The first part can be solved via conservation of energy.

$mgh = mg2R + K\\K = mg(h-2R)$

For the second part,

the free body diagram of the car should be as follows:

- weight in the downwards direction

- normal force of the track to the car in the downwards direction

The total force should be equal to the centripetal force by Newton's Second Law.

$F = ma = \frac{mv^2}{R}\\mg + N = \frac{mv^2}{R}$

where $N = 0$ because we are looking for the case where the car loses contact.

$mg = \frac{mv^2}{R}\\v^2 = gR\\v = \sqrt{gR}$

Now we know the minimum velocity that the car should have. Using the energy conservation found in the first part, we can calculate the minimum height.

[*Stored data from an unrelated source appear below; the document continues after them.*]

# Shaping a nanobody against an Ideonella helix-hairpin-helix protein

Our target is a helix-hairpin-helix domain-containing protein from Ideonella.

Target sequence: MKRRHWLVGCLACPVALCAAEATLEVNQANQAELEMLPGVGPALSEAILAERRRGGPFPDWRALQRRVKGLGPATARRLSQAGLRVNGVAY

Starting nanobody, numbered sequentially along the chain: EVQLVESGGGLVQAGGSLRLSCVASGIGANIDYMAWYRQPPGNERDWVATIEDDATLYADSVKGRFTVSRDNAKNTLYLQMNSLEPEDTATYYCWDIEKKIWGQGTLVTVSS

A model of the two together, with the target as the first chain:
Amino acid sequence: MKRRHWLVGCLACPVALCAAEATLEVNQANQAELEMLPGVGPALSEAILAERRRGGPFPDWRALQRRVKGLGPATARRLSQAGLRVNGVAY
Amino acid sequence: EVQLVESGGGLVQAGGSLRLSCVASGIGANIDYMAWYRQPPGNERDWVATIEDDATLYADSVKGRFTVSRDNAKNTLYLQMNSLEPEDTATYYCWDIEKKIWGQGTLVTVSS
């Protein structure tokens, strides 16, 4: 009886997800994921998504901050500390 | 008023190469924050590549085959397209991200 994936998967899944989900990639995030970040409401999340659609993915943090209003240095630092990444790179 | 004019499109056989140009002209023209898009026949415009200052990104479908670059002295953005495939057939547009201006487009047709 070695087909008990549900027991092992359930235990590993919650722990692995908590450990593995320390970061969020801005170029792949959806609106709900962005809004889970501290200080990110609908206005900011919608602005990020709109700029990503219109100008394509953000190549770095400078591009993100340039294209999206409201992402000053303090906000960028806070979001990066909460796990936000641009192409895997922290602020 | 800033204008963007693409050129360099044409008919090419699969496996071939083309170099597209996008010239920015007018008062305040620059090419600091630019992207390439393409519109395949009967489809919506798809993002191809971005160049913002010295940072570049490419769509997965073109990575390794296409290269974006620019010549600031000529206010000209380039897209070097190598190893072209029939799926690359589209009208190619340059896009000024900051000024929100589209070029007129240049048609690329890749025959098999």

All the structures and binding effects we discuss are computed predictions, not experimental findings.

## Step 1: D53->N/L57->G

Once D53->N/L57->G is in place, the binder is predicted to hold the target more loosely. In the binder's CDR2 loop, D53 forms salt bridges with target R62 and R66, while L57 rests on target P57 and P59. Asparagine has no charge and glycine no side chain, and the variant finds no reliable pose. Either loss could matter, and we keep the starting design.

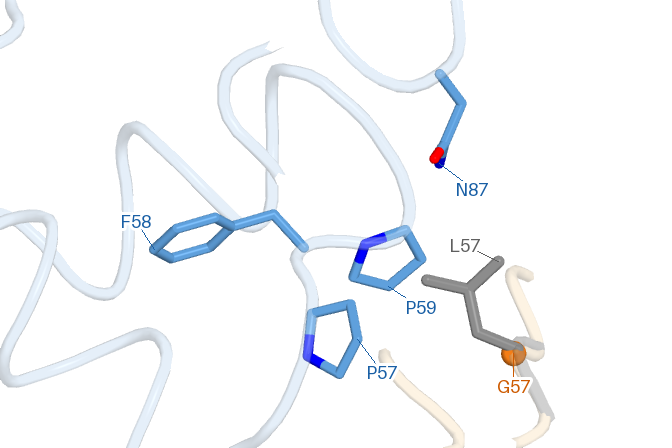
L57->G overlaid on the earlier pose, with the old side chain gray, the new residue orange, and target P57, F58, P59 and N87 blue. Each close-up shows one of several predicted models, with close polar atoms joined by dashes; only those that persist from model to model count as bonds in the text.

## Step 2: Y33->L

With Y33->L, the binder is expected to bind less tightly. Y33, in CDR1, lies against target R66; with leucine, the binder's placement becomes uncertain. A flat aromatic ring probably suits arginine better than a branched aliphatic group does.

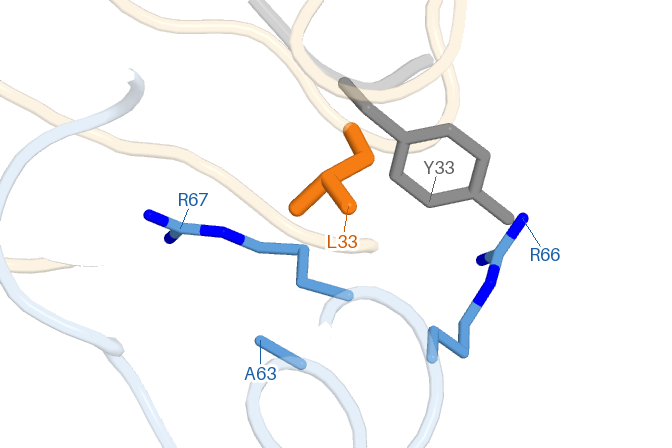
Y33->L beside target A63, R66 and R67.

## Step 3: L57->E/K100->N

$mgh = mg2R + \frac{1}{2}mv^2\\mgh = mg2R + \frac{1}{2}m(gR)\\gh = g2R + \frac{1}{2}gR\\h = 2R + \frac{R}{2}\\h = \frac{5R}{2}$

Explanation:

The point that might confuse you in this question is the direction of the normal force at the top of the loop.

We usually use the normal force opposite to the weight. However, normal force is the force that the road exerts on us. Imagine that the car goes through the loop very very fast. Its tires will feel a great amount of normal force, if its velocity is quite high. By the same logic, if its velocity is too low, it might not feel a normal force at all, which means losing contact with the track.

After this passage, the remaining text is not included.